In order to better characterize image-based screening data, we are developing bioinformatic tools to identify and classify sub-cellular structures in high-throughput screening applications using 3D segmentation and visualization tools.
2) Identification of signaling cascades that regulate autophagy as therapeutic opportunity
Autophagy is an evolutionary conserved protein degradation pathway that is essential for cellular homeostasis and cell viability. Autophagy is enhanced under nutrient-limiting conditions such as amino acid starvation and can be induced by treatment with rapamycin, an inhibitor of the mammalian TOR complex. Autophagy has been implicated in tumour suppressive, as well as tumour promoting mechanisms. The molecular regulation of autophagy is not very well understood.
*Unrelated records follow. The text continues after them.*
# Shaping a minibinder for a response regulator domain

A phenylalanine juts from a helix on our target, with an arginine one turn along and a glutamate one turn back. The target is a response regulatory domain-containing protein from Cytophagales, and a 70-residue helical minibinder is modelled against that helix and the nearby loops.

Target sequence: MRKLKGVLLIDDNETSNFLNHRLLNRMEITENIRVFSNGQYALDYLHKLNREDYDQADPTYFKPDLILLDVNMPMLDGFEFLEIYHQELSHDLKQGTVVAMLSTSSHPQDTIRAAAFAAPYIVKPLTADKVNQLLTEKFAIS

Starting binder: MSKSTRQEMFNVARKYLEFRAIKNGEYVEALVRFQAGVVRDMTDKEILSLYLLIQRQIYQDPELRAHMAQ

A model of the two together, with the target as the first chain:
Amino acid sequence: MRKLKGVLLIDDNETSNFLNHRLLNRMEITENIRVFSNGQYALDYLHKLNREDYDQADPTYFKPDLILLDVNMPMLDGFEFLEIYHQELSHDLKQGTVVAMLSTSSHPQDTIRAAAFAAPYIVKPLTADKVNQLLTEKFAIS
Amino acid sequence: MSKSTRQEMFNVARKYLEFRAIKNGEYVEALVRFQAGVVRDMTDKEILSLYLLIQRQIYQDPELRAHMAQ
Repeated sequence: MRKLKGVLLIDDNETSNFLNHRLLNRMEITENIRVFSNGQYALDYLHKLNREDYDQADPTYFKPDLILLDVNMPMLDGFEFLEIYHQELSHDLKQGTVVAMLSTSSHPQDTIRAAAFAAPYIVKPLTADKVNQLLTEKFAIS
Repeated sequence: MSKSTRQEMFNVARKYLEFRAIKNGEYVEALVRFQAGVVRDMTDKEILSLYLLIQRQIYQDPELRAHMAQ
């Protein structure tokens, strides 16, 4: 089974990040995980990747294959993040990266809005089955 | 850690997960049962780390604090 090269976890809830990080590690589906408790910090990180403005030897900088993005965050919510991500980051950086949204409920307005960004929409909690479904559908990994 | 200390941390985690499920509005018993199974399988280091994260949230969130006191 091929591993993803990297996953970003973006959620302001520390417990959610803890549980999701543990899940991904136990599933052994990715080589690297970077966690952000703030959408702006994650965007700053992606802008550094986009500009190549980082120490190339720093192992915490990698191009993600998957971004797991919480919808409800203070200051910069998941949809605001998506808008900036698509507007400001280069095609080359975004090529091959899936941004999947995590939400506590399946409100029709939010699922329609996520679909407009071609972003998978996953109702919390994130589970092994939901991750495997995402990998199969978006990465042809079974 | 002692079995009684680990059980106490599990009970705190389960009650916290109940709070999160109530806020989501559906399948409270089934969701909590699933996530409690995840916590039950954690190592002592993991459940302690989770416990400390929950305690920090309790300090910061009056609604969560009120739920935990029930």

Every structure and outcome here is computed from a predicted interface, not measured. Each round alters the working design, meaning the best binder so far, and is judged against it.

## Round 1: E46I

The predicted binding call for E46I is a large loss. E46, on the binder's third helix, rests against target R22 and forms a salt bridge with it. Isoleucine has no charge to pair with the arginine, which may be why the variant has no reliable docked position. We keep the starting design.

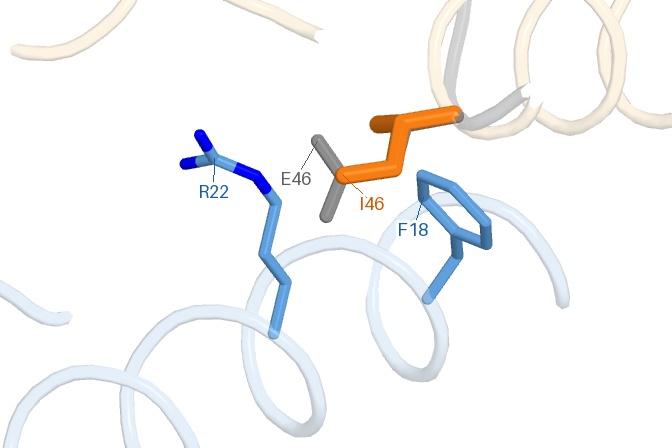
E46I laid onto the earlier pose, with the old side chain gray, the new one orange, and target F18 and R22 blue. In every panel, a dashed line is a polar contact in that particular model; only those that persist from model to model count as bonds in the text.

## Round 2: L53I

We have recently developed a cell-based assay for autophagy that is amenable to high-throughput screening. The method measures proteolytic cleavage of a tripartite sensor protein by the autophagy protease ATG4B. Activation of ATG4B results in release of Gaussia luciferase from cells that can be non-invasively harvested from cellular supernatants. In order to better understand the signaling cascades involved in the activation of autophagy, we are screening whole genome siRNA libraries for factors that enhance or reduce the activity of ATG4B. In addition, we are performing small molecule library screening to identify potential therapeutic lead compounds.